__THE PROBLEM__
Take the data below and write it out exactly, except for the pictures.

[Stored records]
# # # # # # #

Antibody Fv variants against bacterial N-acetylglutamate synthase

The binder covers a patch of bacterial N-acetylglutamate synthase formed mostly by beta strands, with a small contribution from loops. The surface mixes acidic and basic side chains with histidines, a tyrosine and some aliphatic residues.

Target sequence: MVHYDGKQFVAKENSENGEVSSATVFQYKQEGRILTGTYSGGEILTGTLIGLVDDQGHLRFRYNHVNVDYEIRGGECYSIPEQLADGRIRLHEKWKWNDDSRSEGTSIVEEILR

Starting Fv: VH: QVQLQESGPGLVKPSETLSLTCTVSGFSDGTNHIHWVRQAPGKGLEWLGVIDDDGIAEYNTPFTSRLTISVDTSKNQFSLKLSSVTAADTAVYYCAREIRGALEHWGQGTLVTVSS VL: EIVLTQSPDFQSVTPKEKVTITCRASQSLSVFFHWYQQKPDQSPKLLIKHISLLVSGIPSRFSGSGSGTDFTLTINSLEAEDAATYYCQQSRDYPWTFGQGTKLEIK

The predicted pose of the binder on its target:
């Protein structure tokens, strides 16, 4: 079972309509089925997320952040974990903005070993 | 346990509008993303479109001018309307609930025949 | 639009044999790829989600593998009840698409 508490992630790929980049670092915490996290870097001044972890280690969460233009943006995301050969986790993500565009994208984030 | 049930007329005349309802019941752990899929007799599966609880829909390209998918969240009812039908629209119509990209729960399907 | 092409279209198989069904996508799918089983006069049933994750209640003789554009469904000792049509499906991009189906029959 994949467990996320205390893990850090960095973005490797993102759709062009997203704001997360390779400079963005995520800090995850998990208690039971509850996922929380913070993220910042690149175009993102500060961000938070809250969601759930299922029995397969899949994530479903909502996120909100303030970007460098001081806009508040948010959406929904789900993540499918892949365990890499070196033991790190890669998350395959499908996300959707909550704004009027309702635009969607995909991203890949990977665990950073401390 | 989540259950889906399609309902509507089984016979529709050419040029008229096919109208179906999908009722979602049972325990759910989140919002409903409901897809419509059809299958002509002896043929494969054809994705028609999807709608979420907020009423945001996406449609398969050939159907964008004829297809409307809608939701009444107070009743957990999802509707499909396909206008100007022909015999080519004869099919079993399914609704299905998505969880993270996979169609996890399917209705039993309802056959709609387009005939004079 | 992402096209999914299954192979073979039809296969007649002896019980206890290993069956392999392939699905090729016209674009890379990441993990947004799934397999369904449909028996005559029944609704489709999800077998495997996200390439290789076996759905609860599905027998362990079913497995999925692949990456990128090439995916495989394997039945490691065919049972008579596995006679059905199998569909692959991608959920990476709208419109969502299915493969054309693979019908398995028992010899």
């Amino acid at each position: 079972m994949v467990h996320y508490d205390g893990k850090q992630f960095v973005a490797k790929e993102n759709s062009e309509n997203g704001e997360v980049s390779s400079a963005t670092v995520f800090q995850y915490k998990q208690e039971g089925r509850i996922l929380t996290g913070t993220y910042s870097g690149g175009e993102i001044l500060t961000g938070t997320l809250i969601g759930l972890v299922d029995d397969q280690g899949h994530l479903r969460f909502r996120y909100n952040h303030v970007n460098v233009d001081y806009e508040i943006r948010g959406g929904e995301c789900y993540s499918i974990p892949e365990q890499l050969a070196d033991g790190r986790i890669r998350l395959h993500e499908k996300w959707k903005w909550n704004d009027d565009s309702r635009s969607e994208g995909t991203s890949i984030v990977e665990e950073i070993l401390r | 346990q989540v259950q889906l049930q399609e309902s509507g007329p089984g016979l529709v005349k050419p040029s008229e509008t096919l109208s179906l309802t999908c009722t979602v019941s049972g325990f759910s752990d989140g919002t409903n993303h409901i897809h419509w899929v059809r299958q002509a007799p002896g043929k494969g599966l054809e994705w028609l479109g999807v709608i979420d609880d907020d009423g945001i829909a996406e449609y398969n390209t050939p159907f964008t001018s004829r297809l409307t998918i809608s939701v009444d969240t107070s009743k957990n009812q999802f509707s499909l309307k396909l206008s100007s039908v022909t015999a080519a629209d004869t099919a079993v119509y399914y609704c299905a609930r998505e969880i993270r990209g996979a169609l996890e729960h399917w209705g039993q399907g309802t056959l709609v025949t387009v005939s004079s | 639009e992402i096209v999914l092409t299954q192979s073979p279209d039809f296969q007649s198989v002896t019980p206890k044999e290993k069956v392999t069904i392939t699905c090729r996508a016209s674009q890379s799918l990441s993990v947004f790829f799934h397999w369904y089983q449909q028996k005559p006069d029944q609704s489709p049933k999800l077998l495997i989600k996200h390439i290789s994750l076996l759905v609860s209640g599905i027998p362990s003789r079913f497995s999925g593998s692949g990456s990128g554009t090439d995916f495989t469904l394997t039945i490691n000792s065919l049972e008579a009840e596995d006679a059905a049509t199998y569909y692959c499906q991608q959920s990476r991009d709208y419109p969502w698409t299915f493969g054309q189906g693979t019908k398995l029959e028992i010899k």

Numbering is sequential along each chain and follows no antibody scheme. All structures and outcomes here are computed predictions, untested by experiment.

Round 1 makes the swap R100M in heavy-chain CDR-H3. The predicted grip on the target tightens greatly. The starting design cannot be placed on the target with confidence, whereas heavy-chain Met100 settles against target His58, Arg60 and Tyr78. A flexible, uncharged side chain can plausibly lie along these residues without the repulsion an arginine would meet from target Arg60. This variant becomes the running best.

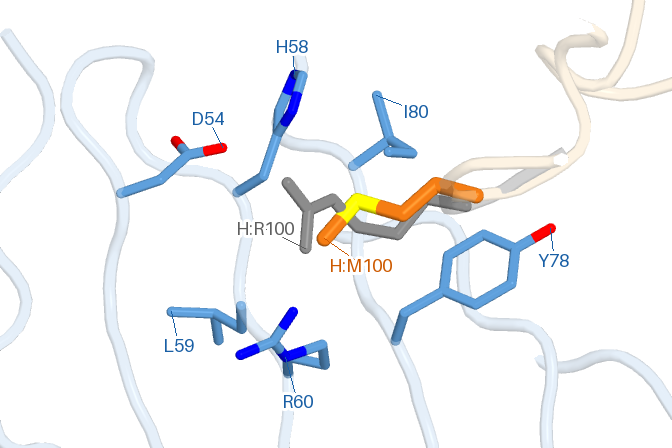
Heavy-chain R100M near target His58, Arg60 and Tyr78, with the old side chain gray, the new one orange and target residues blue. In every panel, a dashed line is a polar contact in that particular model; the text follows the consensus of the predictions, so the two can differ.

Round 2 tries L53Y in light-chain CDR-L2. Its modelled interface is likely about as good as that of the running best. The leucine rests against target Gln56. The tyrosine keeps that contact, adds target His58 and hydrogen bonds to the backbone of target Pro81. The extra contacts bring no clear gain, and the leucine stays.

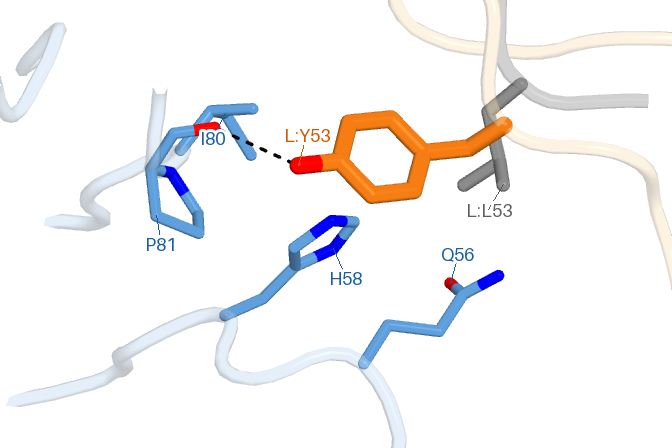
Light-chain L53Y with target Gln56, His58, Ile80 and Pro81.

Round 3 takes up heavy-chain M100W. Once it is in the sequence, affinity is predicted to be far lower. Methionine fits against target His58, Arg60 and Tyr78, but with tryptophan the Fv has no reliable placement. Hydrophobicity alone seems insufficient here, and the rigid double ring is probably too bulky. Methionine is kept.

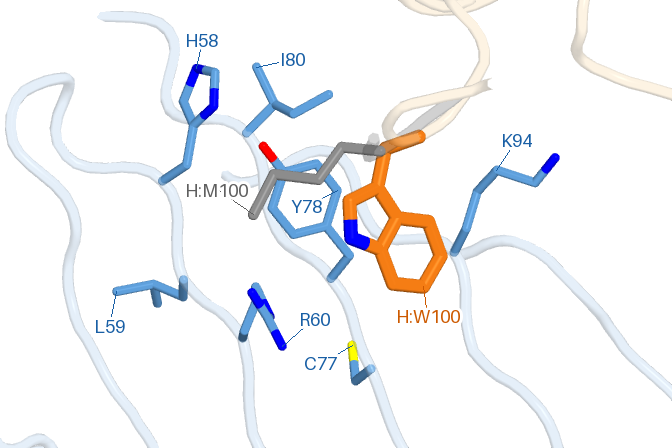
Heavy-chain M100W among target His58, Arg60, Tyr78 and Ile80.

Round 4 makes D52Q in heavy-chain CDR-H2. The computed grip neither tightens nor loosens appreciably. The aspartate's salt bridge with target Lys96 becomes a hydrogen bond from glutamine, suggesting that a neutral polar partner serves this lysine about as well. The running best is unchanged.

# # # # # # #

__YOUR RESPONSE__
Antibody Fv variants against bacterial N-acetylglutamate synthase

The binder covers a patch of bacterial N-acetylglutamate synthase formed mostly by beta strands, with a small contribution from loops. The surface mixes acidic and basic side chains with histidines, a tyrosine and some aliphatic residues.

Target sequence: MVHYDGKQFVAKENSENGEVSSATVFQYKQEGRILTGTYSGGEILTGTLIGLVDDQGHLRFRYNHVNVDYEIRGGECYSIPEQLADGRIRLHEKWKWNDDSRSEGTSIVEEILR

Starting Fv: VH: QVQLQESGPGLVKPSETLSLTCTVSGFSDGTNHIHWVRQAPGKGLEWLGVIDDDGIAEYNTPFTSRLTISVDTSKNQFSLKLSSVTAADTAVYYCAREIRGALEHWGQGTLVTVSS VL: EIVLTQSPDFQSVTPKEKVTITCRASQSLSVFFHWYQQKPDQSPKLLIKHISLLVSGIPSRFSGSGSGTDFTLTINSLEAEDAATYYCQQSRDYPWTFGQGTKLEIK

The predicted pose of the binder on its target:
């Protein structure tokens, strides 16, 4: 079972309509089925997320952040974990903005070993 | 346990509008993303479109001018309307609930025949 | 639009044999790829989600593998009840698409 508490992630790929980049670092915490996290870097001044972890280690969460233009943006995301050969986790993500565009994208984030 | 049930007329005349309802019941752990899929007799599966609880829909390209998918969240009812039908629209119509990209729960399907 | 092409279209198989069904996508799918089983006069049933994750209640003789554009469904000792049509499906991009189906029959 994949467990996320205390893990850090960095973005490797993102759709062009997203704001997360390779400079963005995520800090995850998990208690039971509850996922929380913070993220910042690149175009993102500060961000938070809250969601759930299922029995397969899949994530479903909502996120909100303030970007460098001081806009508040948010959406929904789900993540499918892949365990890499070196033991790190890669998350395959499908996300959707909550704004009027309702635009969607995909991203890949990977665990950073401390 | 989540259950889906399609309902509507089984016979529709050419040029008229096919109208179906999908009722979602049972325990759910989140919002409903409901897809419509059809299958002509002896043929494969054809994705028609999807709608979420907020009423945001996406449609398969050939159907964008004829297809409307809608939701009444107070009743957990999802509707499909396909206008100007022909015999080519004869099919079993399914609704299905998505969880993270996979169609996890399917209705039993309802056959709609387009005939004079 | 992402096209999914299954192979073979039809296969007649002896019980206890290993069956392999392939699905090729016209674009890379990441993990947004799934397999369904449909028996005559029944609704489709999800077998495997996200390439290789076996759905609860599905027998362990079913497995999925692949990456990128090439995916495989394997039945490691065919049972008579596995006679059905199998569909692959991608959920990476709208419109969502299915493969054309693979019908398995028992010899």
């Amino acid at each position: 079972m994949v467990h996320y508490d205390g893990k850090q992630f960095v973005a490797k790929e993102n759709s062009e309509n997203g704001e997360v980049s390779s400079a963005t670092v995520f800090q995850y915490k998990q208690e039971g089925r509850i996922l929380t996290g913070t993220y910042s870097g690149g175009e993102i001044l500060t961000g938070t997320l809250i969601g759930l972890v299922d029995d397969q280690g899949h994530l479903r969460f909502r996120y909100n952040h303030v970007n460098v233009d001081y806009e508040i943006r948010g959406g929904e995301c789900y993540s499918i974990p892949e365990q890499l050969a070196d033991g790190r986790i890669r998350l395959h993500e499908k996300w959707k903005w909550n704004d009027d565009s309702r635009s969607e994208g995909t991203s890949i984030v990977e665990e950073i070993l401390r | 346990q989540v259950q889906l049930q399609e309902s509507g007329p089984g016979l529709v005349k050419p040029s008229e509008t096919l109208s179906l309802t999908c009722t979602v019941s049972g325990f759910s752990d989140g919002t409903n993303h409901i897809h419509w899929v059809r299958q002509a007799p002896g043929k494969g599966l054809e994705w028609l479109g999807v709608i979420d609880d907020d009423g945001i829909a996406e449609y398969n390209t050939p159907f964008t001018s004829r297809l409307t998918i809608s939701v009444d969240t107070s009743k957990n009812q999802f509707s499909l309307k396909l206008s100007s039908v022909t015999a080519a629209d004869t099919a079993v119509y399914y609704c299905a609930r998505e969880i993270r990209g996979a169609l996890e729960h399917w209705g039993q399907g309802t056959l709609v025949t387009v005939s004079s | 639009e992402i096209v999914l092409t299954q192979s073979p279209d039809f296969q007649s198989v002896t019980p206890k044999e290993k069956v392999t069904i392939t699905c090729r996508a016209s674009q890379s799918l990441s993990v947004f790829f799934h397999w369904y089983q449909q028996k005559p006069d029944q609704s489709p049933k999800l077998l495997i989600k996200h390439i290789s994750l076996l759905v609860s209640g599905i027998p362990s003789r079913f497995s999925g593998s692949g990456s990128g554009t090439d995916f495989t469904l394997t039945i490691n000792s065919l049972e008579a009840e596995d006679a059905a049509t199998y569909y692959c499906q991608q959920s990476r991009d709208y419109p969502w698409t299915f493969g054309q189906g693979t019908k398995l029959e028992i010899k």

Numbering is sequential along each chain and follows no antibody scheme. All structures and outcomes here are computed predictions, untested by experiment.

Round 1 makes the swap R100M in heavy-chain CDR-H3. The predicted grip on the target tightens greatly. The starting design cannot be placed on the target with confidence, whereas heavy-chain Met100 settles against target His58, Arg60 and Tyr78. A flexible, uncharged side chain can plausibly lie along these residues without the repulsion an arginine would meet from target Arg60. This variant becomes the running best.

Heavy-chain R100M near target His58, Arg60 and Tyr78, with the old side chain gray, the new one orange and target residues blue. In every panel, a dashed line is a polar contact in that particular model; the text follows the consensus of the predictions, so the two can differ.

Round 2 tries L53Y in light-chain CDR-L2. Its modelled interface is likely about as good as that of the running best. The leucine rests against target Gln56. The tyrosine keeps that contact, adds target His58 and hydrogen bonds to the backbone of target Pro81. The extra contacts bring no clear gain, and the leucine stays.

Light-chain L53Y with target Gln56, His58, Ile80 and Pro81.

Round 3 takes up heavy-chain M100W. Once it is in the sequence, affinity is predicted to be far lower. Methionine fits against target His58, Arg60 and Tyr78, but with tryptophan the Fv has no reliable placement. Hydrophobicity alone seems insufficient here, and the rigid double ring is probably too bulky. Methionine is kept.

Heavy-chain M100W among target His58, Arg60, Tyr78 and Ile80.

Round 4 makes D52Q in heavy-chain CDR-H2. The computed grip neither tightens nor loosens appreciably. The aspartate's salt bridge with target Lys96 becomes a hydrogen bond from glutamine, suggesting that a neutral polar partner serves this lysine about as well. The running best is unchanged.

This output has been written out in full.